◆ **ACTIVITY**
From the first line of the entries below to the line with "In silico complex, binder", give each line again exactly.

(Records contained in a dataset)

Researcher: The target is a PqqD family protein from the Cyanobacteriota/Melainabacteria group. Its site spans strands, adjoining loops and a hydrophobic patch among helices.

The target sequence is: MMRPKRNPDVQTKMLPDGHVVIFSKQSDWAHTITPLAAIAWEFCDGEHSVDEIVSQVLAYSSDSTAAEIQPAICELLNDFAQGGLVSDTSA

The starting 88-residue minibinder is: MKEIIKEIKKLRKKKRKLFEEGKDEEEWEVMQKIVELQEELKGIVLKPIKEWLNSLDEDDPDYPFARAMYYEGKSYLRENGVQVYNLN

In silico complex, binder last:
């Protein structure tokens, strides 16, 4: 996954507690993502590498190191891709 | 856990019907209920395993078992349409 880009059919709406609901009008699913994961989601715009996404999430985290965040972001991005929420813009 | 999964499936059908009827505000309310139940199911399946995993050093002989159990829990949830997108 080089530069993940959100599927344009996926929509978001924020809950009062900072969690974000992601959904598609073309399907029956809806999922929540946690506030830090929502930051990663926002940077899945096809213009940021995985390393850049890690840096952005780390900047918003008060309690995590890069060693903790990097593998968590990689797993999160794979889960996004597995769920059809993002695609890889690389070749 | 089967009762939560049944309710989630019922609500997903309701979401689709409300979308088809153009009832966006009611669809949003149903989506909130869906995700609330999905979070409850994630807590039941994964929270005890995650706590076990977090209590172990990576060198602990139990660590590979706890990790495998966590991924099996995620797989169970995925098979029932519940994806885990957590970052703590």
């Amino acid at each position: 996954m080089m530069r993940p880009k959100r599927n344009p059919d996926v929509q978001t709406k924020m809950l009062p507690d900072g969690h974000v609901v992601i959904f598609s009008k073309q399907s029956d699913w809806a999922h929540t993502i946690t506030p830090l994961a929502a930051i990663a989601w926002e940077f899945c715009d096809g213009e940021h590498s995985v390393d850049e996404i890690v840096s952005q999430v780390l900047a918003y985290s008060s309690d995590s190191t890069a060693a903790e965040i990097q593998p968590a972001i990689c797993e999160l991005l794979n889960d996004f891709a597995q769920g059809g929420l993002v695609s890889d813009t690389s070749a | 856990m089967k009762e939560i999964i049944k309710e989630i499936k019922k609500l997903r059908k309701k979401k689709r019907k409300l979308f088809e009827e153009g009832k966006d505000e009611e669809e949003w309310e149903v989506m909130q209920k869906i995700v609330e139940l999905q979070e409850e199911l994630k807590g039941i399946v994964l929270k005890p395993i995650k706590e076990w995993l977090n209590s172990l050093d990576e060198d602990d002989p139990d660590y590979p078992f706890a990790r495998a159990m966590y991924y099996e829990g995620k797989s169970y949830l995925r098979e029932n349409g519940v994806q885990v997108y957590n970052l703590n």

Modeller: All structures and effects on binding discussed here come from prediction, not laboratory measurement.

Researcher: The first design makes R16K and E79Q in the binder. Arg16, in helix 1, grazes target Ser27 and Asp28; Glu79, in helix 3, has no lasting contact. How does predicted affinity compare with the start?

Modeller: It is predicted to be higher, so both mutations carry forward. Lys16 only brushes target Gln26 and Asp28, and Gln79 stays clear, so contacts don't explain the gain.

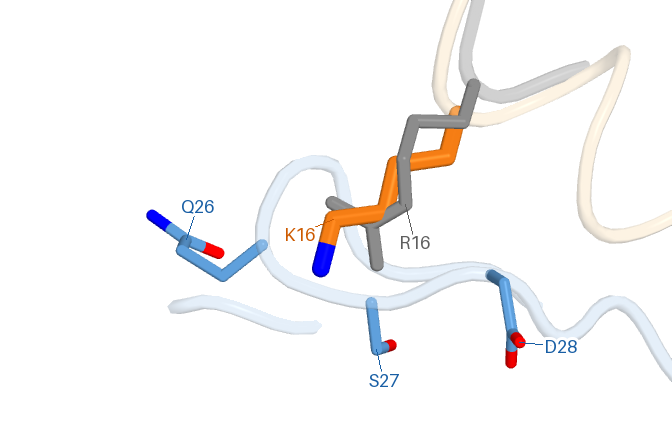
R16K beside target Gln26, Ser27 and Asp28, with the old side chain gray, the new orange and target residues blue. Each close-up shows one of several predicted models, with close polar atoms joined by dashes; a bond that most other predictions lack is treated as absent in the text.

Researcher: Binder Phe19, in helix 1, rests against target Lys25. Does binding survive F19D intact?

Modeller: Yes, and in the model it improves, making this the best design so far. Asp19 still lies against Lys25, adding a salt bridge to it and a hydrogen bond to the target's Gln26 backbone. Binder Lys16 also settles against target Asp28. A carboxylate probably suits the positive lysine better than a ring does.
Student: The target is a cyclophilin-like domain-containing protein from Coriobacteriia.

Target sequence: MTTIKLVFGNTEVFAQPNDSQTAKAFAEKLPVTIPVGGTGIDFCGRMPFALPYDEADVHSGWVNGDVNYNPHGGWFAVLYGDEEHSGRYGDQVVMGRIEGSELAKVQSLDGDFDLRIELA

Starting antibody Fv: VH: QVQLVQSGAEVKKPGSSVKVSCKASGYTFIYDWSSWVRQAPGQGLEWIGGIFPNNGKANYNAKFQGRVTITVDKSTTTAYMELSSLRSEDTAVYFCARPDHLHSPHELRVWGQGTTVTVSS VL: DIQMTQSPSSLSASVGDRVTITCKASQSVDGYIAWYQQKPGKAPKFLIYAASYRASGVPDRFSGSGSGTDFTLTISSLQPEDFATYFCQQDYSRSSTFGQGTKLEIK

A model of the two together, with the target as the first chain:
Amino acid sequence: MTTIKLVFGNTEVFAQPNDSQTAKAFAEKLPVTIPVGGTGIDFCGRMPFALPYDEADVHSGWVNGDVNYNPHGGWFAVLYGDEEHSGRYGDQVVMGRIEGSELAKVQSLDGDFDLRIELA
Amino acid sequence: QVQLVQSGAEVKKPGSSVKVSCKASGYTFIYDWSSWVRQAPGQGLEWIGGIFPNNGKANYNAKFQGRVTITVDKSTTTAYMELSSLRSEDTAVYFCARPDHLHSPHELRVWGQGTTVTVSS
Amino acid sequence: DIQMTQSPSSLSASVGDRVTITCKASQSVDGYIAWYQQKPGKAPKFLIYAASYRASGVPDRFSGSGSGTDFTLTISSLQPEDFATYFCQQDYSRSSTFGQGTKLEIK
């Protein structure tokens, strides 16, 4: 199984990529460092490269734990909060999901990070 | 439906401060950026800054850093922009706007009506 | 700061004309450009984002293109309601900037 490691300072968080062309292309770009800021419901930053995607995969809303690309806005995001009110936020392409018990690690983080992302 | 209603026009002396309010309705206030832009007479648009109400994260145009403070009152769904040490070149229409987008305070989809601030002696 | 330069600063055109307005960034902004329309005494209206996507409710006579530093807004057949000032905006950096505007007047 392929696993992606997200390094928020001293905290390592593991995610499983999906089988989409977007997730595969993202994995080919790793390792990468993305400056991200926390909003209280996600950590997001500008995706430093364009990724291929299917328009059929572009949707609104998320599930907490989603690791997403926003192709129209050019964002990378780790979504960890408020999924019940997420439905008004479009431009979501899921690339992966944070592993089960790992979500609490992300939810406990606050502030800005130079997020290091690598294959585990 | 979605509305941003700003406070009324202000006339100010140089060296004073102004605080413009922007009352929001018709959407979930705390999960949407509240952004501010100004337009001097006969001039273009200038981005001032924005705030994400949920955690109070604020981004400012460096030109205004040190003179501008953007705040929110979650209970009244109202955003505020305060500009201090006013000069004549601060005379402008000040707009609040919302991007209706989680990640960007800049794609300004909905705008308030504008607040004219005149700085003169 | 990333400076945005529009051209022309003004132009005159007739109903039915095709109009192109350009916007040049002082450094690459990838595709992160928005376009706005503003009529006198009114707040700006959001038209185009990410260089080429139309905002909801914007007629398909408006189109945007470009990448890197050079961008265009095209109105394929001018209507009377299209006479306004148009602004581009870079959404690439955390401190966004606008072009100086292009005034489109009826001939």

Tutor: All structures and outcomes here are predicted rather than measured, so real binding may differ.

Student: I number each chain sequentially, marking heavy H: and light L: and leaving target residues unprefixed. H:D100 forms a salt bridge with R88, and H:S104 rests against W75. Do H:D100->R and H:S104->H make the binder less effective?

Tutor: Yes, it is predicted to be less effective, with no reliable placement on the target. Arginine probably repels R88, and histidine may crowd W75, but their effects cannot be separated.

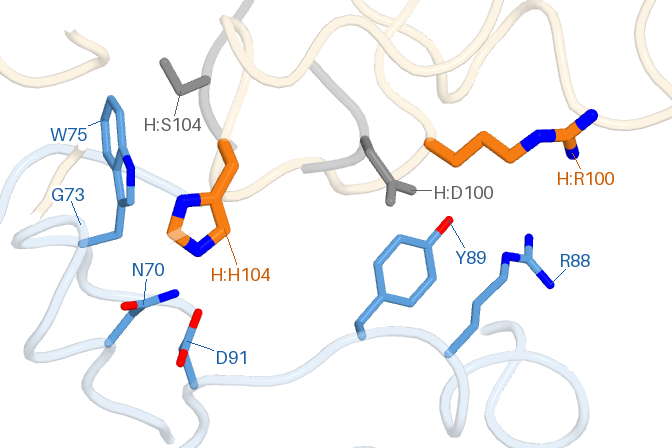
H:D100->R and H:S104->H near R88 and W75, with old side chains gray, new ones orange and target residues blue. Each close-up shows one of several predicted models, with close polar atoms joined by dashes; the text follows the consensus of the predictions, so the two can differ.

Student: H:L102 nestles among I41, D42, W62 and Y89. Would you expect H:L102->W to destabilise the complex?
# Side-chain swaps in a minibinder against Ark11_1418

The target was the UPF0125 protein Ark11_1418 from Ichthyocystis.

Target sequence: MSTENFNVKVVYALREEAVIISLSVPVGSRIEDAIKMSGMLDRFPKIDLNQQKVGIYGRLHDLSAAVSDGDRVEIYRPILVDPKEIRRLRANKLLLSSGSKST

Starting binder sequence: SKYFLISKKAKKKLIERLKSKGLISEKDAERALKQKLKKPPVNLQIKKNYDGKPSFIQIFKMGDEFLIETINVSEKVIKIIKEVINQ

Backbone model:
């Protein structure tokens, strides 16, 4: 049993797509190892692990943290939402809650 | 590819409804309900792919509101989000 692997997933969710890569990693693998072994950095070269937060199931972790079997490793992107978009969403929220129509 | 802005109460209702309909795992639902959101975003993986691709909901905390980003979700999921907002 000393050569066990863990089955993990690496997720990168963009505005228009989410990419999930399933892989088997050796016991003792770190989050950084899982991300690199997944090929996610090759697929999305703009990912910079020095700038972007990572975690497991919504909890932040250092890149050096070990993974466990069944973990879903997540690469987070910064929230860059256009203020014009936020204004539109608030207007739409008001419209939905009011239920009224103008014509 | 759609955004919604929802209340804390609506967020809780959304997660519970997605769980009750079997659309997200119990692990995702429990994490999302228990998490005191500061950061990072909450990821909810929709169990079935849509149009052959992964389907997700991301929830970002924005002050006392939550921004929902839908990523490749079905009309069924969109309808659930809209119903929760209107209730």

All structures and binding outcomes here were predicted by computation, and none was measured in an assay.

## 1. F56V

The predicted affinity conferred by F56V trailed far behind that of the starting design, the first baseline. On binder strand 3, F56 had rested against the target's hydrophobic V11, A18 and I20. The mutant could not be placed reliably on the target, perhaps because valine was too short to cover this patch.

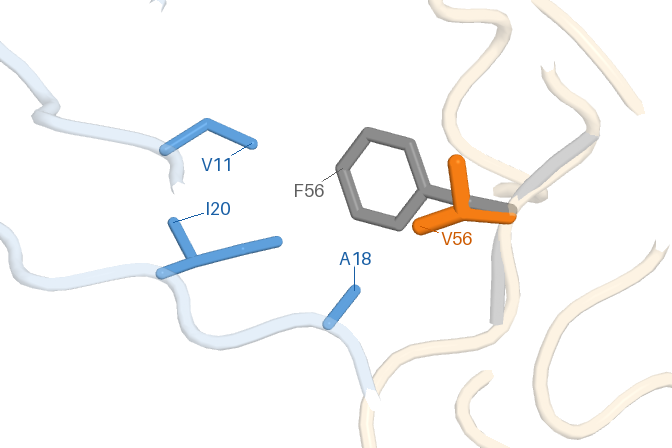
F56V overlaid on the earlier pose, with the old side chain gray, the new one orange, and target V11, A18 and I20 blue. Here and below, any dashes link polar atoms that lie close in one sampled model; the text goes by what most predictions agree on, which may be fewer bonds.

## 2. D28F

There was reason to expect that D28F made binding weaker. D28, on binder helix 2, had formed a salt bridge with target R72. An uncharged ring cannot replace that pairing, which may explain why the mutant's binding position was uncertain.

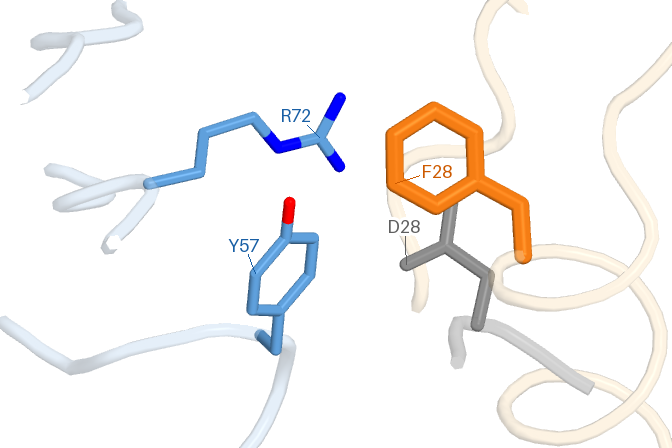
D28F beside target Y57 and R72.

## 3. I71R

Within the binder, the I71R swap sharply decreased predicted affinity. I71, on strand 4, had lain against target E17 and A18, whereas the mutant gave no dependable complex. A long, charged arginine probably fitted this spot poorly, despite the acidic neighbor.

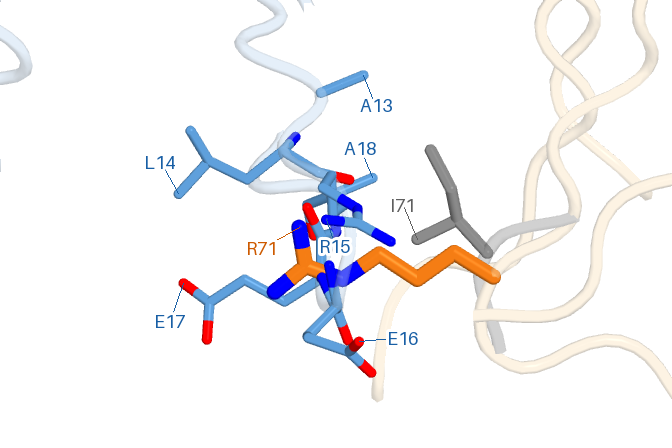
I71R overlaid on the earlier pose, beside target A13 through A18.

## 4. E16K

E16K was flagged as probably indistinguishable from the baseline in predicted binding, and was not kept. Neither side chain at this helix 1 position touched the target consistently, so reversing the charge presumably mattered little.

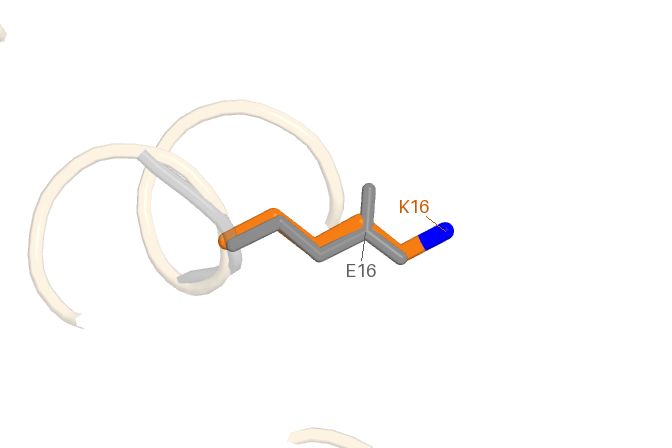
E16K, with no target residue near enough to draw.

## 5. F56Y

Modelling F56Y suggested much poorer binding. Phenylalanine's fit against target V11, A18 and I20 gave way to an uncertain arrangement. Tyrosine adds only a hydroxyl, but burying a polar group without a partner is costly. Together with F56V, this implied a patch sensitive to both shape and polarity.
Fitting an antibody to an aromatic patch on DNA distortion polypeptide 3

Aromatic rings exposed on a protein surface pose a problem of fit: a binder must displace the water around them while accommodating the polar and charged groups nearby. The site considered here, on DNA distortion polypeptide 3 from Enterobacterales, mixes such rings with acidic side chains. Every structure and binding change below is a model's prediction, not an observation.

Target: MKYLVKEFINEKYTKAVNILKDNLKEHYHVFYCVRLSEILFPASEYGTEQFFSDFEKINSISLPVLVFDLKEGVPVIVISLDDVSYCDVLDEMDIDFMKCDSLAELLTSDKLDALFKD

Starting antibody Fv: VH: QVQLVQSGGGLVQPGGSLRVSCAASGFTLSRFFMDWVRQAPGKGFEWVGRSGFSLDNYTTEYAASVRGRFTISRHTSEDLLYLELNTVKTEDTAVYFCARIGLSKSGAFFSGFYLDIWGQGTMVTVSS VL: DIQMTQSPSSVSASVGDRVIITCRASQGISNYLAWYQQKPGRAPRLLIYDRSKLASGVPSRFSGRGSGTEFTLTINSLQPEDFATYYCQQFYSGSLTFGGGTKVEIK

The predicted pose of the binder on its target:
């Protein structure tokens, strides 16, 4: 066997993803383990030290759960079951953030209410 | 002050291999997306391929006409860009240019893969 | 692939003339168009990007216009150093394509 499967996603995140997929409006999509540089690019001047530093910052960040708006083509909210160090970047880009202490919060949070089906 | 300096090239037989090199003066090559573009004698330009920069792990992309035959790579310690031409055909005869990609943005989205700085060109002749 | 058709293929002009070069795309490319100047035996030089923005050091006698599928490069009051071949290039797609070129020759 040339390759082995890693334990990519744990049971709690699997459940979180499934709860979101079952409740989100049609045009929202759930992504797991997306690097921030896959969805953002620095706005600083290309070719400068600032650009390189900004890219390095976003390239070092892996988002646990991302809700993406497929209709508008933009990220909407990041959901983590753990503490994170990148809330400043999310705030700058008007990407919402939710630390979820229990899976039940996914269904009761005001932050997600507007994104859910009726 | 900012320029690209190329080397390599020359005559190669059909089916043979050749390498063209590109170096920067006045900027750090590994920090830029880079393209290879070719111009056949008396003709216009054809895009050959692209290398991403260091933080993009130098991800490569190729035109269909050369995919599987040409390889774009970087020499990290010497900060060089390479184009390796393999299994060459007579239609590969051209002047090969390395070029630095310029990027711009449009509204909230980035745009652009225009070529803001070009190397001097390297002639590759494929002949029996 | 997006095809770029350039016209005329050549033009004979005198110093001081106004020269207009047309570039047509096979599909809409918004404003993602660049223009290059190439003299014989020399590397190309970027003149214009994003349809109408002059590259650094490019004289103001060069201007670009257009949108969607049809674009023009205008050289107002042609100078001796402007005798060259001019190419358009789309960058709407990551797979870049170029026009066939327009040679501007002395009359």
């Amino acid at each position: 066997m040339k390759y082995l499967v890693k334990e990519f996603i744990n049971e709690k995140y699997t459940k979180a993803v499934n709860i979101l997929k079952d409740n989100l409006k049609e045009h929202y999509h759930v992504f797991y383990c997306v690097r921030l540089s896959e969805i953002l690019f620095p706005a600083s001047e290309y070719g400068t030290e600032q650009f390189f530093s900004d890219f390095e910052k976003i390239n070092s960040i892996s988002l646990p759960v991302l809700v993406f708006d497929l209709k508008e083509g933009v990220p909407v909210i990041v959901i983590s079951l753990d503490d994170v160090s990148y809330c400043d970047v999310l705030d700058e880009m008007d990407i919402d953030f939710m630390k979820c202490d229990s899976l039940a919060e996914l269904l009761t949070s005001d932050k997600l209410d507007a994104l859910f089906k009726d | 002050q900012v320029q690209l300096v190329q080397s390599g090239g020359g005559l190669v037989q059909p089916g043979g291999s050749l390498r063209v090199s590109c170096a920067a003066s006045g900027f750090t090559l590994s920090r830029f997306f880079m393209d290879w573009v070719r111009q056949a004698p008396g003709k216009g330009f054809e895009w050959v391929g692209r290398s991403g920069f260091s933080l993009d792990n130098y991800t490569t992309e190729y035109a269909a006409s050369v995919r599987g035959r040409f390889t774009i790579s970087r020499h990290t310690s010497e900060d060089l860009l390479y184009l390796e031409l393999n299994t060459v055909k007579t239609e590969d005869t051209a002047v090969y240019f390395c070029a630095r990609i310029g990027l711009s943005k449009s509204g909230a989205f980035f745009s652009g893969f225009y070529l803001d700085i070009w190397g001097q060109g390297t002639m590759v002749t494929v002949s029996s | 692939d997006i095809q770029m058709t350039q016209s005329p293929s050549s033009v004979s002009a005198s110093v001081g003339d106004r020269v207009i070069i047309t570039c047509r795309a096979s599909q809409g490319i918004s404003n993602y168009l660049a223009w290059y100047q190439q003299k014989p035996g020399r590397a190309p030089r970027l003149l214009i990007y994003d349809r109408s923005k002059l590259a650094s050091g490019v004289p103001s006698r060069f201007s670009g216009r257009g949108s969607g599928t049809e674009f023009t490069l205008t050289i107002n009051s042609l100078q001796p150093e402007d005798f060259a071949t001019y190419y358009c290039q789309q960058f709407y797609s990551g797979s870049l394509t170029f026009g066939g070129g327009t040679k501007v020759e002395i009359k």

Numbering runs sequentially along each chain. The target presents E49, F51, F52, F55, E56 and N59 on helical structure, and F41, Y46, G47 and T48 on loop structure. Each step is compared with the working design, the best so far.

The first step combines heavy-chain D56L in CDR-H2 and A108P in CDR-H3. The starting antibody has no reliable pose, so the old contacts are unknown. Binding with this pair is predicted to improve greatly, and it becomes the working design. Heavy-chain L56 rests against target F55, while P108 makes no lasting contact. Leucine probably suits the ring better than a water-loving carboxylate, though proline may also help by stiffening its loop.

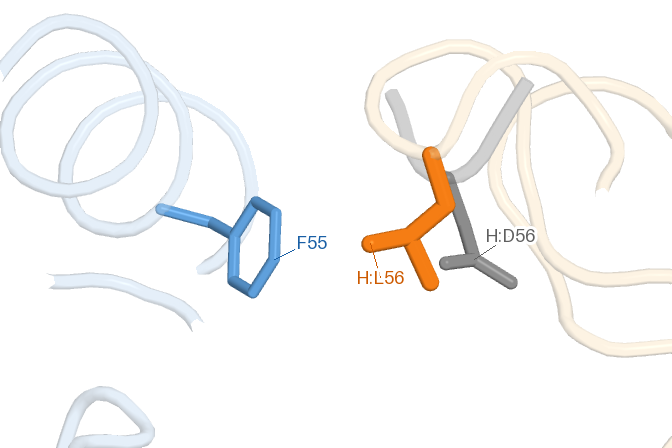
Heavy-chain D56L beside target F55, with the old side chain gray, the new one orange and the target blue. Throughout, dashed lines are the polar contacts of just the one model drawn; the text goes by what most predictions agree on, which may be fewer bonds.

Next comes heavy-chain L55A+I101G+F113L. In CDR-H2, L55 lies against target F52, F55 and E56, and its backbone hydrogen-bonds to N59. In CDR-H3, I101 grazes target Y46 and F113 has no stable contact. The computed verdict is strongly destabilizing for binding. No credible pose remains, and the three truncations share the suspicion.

◆ **OUTPUT FOR THIS EXERCISE**
Researcher: The target is a PqqD family protein from the Cyanobacteriota/Melainabacteria group. Its site spans strands, adjoining loops and a hydrophobic patch among helices.

The target sequence is: MMRPKRNPDVQTKMLPDGHVVIFSKQSDWAHTITPLAAIAWEFCDGEHSVDEIVSQVLAYSSDSTAAEIQPAICELLNDFAQGGLVSDTSA

The starting 88-residue minibinder is: MKEIIKEIKKLRKKKRKLFEEGKDEEEWEVMQKIVELQEELKGIVLKPIKEWLNSLDEDDPDYPFARAMYYEGKSYLRENGVQVYNLN

In silico complex, binder last:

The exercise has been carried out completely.